Die Gipfelagenda ist lang wie umfassend. Alle großen Themen tauchen darin auf: Migration, Verteidigungsunion, Handelspolitik, Brexit. Doch alles getragen von einem positiven Grundton. Die EU steht neuerdings wieder für Lösungen, nicht für Probleme, schreibt EU-Ratspräsident Donald Tusk in seinem Einladungsschreiben. Und auch Kommissionschef Jean Claude Juncker hat in den letzten Wochen eine neue Lust auf Europa ausgemacht:
"Ich glaube, die Europäer sind nach Brexit, nach Trump und nach einem positiven Wahlausgang in Österreich und Frankreich eigentlich von Zukunftslust erfasst."
Die dann auch der zweitägige Gipfel widerspiegeln soll, auch wenn wichtige Entscheidungen nicht zu erwarten sind. Die EU müsse weiter liefern, schreibt Tusk – und das gilt gerade für die Bereiche innere und äußere Sicherheit. Frankreich und Deutschland haben sich in der Verteidigungspolitik zu Beginn der Woche noch einmal eng abgestimmt.
Der Ansatz der Kommission, hier mehr eigenes Profil zu entwickeln – auch gegenüber den USA - wird sowohl von Berlin wie auch Paris unterstützt. Europa, so Juncker kürzlich, könne die eigene Sicherheit nicht einfach auslagern.
Der Aufbau eines europäischen Verteidigungsfonds wird also – laut Entwurf der Abschlusserklärung - unterstützt. Außerdem soll die seit dem Vertrag von Lissabon mögliche ständige Zusammenarbeit in den nächsten Monaten vorangetrieben werden. Nicht alle müssen, aber jeder kann daran mitarbeiten.
Migration bleibt wichtiges Thema
Zudem will sich der Rat ausdrücklich zum Pariser Klimaprotokoll und einem offenen globalen Handelssystem bekennen. Auch dies eine deutliche Botschaft in Richtung Washington. Doch trotz der demonstrativen Geschlossenheit: Beim Thema Migration kommt die EU trotz vieler Vorschläge nicht voran.

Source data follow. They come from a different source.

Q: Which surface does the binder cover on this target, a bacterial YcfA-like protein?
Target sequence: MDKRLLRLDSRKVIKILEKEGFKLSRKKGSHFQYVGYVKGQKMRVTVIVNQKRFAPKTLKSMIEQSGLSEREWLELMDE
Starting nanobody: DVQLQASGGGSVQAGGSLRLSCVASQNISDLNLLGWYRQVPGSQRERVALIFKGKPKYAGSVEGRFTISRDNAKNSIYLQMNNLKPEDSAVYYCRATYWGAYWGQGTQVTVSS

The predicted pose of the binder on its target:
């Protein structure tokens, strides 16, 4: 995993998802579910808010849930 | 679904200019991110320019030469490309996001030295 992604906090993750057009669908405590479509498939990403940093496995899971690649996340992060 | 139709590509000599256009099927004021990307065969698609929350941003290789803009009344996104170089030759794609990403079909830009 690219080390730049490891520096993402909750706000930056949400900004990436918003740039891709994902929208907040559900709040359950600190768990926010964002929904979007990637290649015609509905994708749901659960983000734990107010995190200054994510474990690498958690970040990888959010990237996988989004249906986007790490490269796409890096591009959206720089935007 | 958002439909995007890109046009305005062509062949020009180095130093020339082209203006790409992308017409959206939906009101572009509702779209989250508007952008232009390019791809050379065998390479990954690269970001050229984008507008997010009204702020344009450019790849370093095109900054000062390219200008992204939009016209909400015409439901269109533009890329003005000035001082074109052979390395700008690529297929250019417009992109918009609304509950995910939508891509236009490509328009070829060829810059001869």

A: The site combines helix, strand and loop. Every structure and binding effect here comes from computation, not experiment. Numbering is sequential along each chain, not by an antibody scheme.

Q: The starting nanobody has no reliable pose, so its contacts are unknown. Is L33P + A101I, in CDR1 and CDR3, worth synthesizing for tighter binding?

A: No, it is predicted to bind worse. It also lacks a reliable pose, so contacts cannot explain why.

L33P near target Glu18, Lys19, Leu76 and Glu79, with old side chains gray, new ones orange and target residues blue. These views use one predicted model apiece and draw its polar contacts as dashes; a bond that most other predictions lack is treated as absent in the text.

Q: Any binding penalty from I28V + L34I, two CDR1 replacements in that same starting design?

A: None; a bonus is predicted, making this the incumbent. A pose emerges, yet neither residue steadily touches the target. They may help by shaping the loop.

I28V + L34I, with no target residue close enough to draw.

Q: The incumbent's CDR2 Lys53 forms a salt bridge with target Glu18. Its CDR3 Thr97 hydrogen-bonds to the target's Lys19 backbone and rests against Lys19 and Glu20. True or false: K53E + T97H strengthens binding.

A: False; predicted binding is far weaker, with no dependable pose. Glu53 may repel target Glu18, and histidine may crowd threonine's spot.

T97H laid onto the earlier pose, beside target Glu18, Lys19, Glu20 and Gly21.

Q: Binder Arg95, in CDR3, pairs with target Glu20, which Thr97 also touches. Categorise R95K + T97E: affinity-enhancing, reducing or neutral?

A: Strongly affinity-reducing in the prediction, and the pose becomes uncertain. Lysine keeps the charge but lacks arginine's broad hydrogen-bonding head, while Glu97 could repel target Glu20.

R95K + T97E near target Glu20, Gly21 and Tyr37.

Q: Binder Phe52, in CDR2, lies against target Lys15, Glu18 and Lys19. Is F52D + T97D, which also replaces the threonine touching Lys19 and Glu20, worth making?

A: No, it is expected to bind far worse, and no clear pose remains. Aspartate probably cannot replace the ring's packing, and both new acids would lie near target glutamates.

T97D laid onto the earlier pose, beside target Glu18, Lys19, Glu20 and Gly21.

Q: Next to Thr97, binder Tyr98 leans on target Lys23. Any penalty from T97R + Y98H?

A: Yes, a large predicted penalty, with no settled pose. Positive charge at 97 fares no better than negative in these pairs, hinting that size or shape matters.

Italien ächzt unter hohen Flüchtlingszahlen - der Anstieg im Vergleich zum Vorjahr 26 Prozent, rechnet Tusk vor. Doch von Solidarität und gemeinsamer Verantwortung kann keine Rede sein. Polen, Ungarn und Tschechien weigern sich weiterhin, Flüchtlinge aufzunehmen. Und dabei werde es auch trotz Vertragsverletzungsverfahren bleiben, hatte erst kürzlich der ungarische Ministerpräsident Viktor Orban noch einmal bekräftigt:
"Stellen Sie keine einheitliche europäische Politik her, die dazu führt, dass wir unsere Identität verlieren. Das wichtigste Gebot unserer Region ist, zu bleiben, wer wir sind und wie wir sind"
Einigkeit demonstrieren die 27 bislang beim Brexit. EU-Verhandlungsführer Michel Barnier wird über den Auftakt der ersten Gesprächsrunde informieren und auch die britische Premierministerin Theresa May will ihre Sicht der Dinge beim Abendessen darlegen.

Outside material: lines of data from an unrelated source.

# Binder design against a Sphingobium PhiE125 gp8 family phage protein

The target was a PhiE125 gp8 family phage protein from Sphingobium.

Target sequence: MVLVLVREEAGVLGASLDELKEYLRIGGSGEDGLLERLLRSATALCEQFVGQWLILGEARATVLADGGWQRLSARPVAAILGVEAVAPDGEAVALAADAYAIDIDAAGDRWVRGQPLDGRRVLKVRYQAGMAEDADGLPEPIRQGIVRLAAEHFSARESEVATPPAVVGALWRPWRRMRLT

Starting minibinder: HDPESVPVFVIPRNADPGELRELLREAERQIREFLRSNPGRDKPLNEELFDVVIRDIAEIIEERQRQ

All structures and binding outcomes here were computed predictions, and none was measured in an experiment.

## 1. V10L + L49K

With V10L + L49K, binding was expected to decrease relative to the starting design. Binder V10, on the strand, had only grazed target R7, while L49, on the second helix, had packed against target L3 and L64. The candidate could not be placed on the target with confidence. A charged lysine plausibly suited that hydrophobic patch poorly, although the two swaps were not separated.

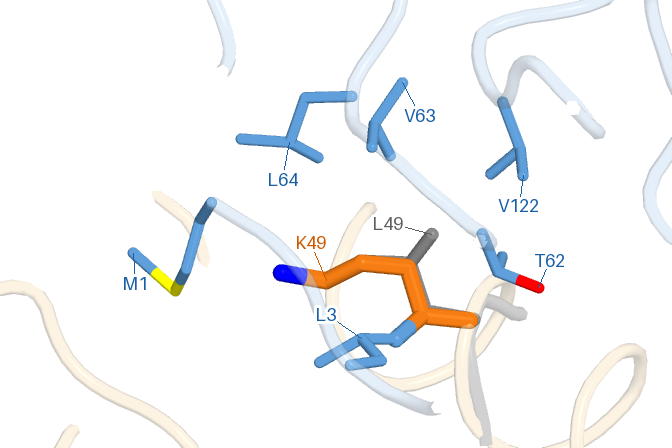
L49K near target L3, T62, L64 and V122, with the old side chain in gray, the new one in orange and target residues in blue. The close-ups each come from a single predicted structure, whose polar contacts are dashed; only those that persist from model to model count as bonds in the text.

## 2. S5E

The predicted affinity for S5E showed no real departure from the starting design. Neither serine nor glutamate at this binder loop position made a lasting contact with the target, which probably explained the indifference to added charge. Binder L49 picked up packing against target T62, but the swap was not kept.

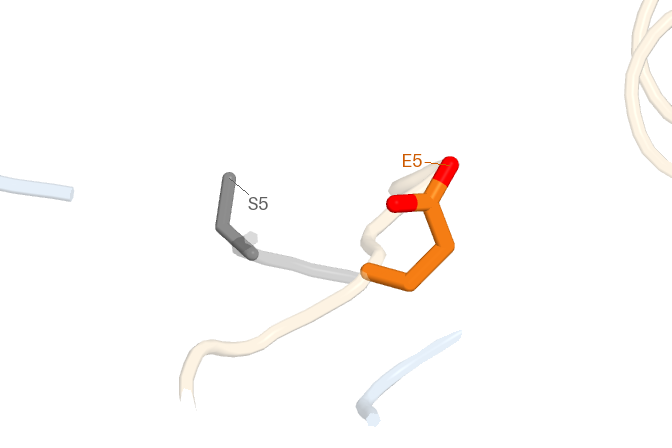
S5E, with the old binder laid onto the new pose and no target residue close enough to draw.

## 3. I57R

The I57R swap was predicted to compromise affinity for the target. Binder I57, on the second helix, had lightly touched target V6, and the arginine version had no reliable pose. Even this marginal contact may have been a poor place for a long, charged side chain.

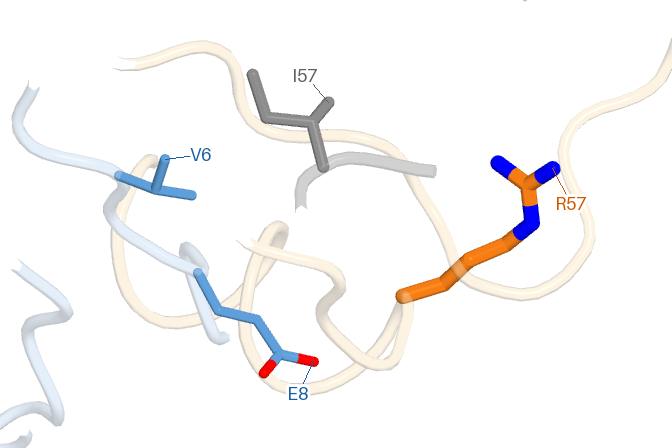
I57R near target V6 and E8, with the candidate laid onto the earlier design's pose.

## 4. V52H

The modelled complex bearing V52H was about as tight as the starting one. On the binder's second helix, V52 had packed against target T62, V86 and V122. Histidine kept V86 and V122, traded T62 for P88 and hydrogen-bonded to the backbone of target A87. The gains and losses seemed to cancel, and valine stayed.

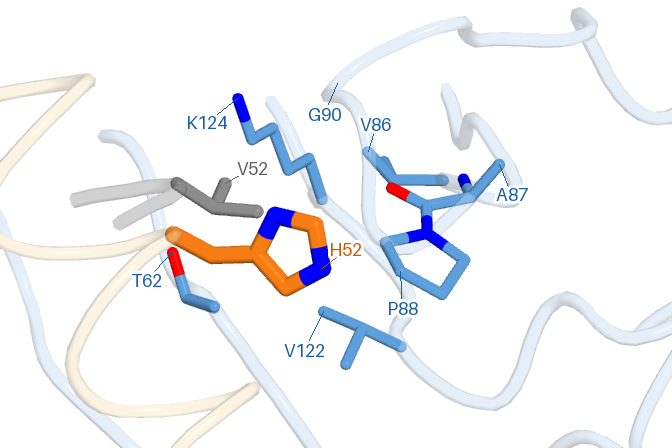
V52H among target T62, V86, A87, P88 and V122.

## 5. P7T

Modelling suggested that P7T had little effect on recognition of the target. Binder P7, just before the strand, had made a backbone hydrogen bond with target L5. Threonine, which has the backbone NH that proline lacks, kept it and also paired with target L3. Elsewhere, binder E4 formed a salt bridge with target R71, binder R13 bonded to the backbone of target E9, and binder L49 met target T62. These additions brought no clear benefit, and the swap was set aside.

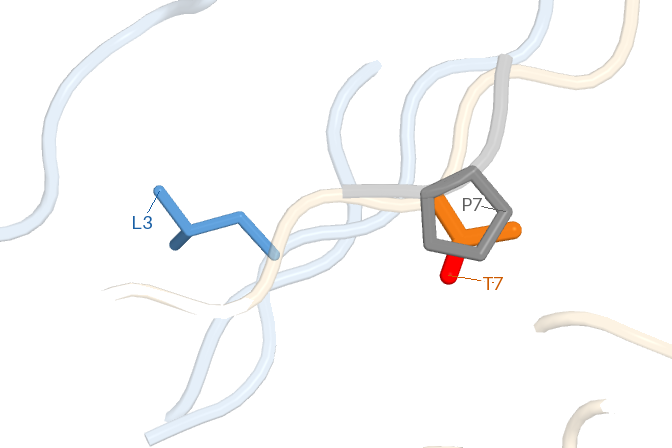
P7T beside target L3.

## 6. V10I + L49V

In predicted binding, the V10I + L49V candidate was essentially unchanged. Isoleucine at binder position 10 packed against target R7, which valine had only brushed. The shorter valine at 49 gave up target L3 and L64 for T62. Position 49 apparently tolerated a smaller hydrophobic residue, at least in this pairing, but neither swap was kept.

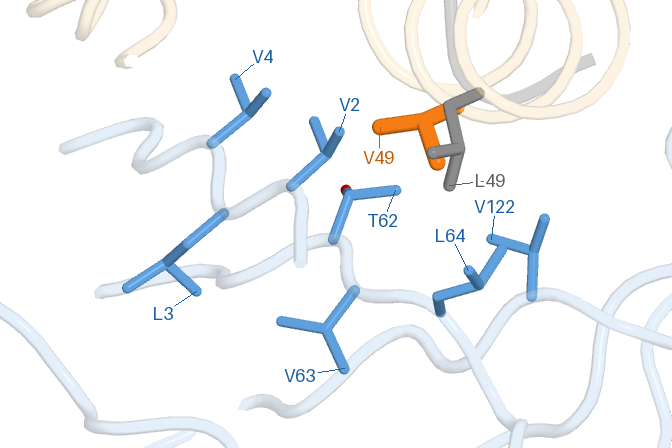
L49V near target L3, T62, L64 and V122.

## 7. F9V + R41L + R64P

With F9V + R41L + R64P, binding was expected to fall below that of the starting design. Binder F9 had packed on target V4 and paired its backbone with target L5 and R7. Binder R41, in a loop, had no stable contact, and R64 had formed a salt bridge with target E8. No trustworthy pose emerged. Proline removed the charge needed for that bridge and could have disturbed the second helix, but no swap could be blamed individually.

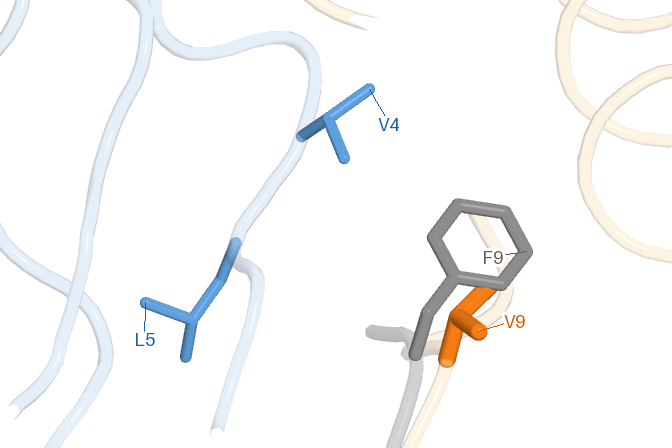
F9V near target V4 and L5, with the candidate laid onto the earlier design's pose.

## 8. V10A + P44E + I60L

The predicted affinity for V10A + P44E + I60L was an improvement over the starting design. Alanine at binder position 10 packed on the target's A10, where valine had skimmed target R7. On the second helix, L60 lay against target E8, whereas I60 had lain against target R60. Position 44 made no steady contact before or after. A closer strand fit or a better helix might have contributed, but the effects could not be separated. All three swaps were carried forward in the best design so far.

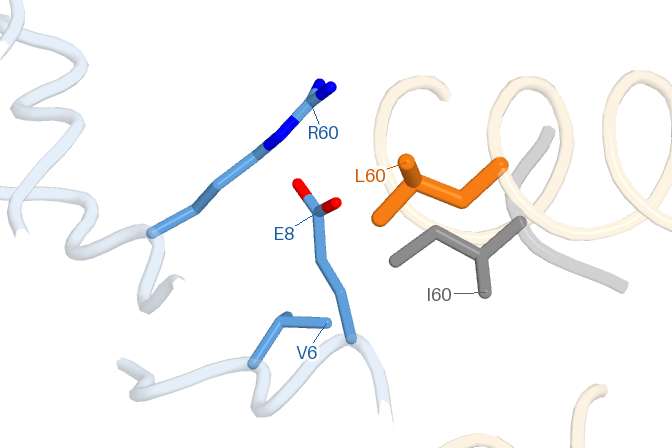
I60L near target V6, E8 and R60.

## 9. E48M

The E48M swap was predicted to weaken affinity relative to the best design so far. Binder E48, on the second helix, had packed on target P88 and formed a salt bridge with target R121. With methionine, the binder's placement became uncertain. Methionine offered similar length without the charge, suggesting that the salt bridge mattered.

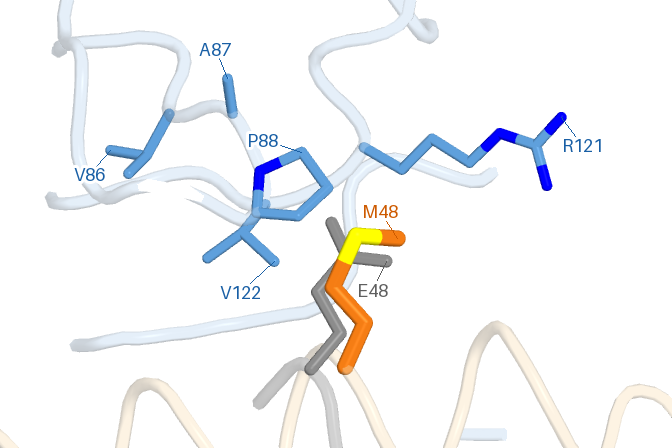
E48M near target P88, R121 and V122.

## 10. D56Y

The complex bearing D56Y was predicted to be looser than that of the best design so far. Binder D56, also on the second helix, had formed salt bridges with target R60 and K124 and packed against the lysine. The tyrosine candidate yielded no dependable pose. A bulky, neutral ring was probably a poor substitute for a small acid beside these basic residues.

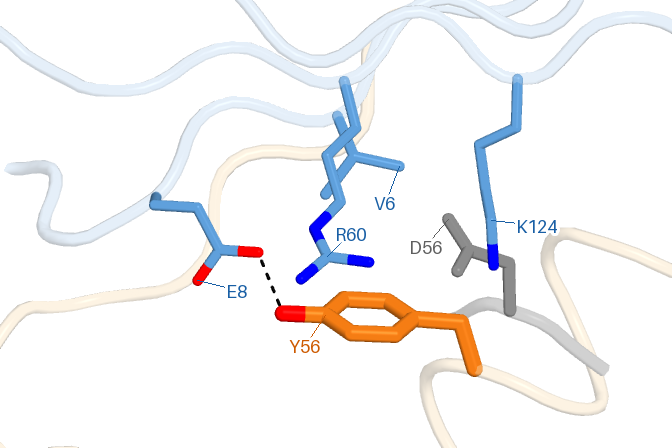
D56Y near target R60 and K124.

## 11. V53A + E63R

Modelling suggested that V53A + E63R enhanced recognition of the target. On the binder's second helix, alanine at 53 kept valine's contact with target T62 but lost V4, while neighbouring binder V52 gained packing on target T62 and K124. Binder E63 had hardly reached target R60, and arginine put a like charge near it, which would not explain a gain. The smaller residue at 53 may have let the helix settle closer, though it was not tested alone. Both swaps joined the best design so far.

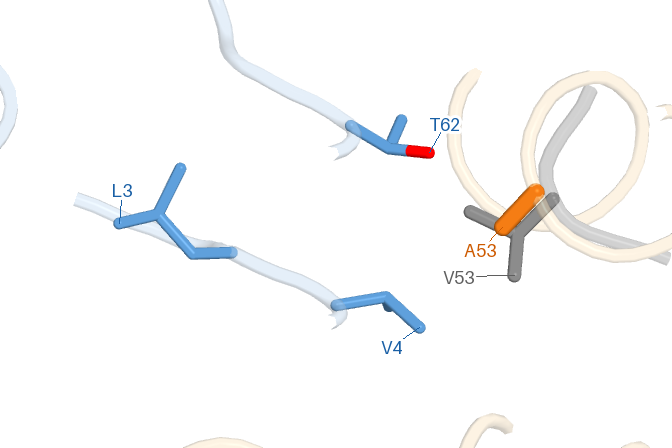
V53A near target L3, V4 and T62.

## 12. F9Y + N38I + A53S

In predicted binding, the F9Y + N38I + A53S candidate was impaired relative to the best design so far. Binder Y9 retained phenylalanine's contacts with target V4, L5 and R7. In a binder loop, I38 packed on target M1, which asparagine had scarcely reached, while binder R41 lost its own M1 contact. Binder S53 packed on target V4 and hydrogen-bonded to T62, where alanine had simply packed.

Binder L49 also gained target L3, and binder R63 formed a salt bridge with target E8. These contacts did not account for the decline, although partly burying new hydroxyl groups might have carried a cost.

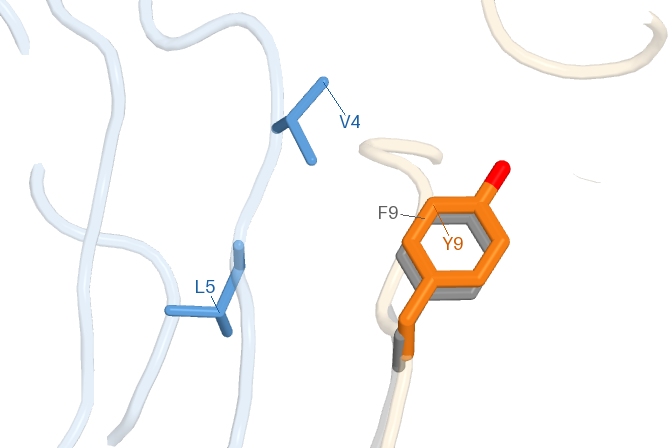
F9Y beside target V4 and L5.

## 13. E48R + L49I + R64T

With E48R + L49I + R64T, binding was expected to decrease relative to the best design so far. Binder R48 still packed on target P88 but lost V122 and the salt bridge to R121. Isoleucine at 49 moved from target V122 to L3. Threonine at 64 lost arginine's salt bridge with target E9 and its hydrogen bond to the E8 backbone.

Doch wenn es konkret wird, droht dann doch der Streit. Zwei bislang in London ansässige EU-Agenturen, die für die Zulassung von Medikamenten und die für die Bankenaufsicht, sollen zurück aufs Festland verlagert werden.
Quasi alle 27 Staaten haben Interesse angemeldet, locken doch Prestige und Einnahmen. Die Kommission hat dazu ein Punktesystem entwickelt, das ein wenig an den European Song Contest erinnert und vielen nicht behagt, lässt der deutsche Außenstaatsminister Michael Roth anklingen:
"Wir haben die Vorschläge der Kommission zur Kenntnis genommen. Es handelt sich hierbei nicht um ein naturwissenschaftliches-mathematisches Verfahren. Am Ende brauchen wir auch eine politische Bewertung."
Was eher auf einen klassischen Kuhhandel hindeuten würde. Doch entscheiden wird auf diesem Gipfel noch nichts, auch wenn die Zeit drängt. Schließlich wollen die zusammen knapp 1.100 Mitarbeiter der beiden Agenturen möglichst bald wissen, in welchem Land und in welcher Stadt sie demnächst arbeiten werden.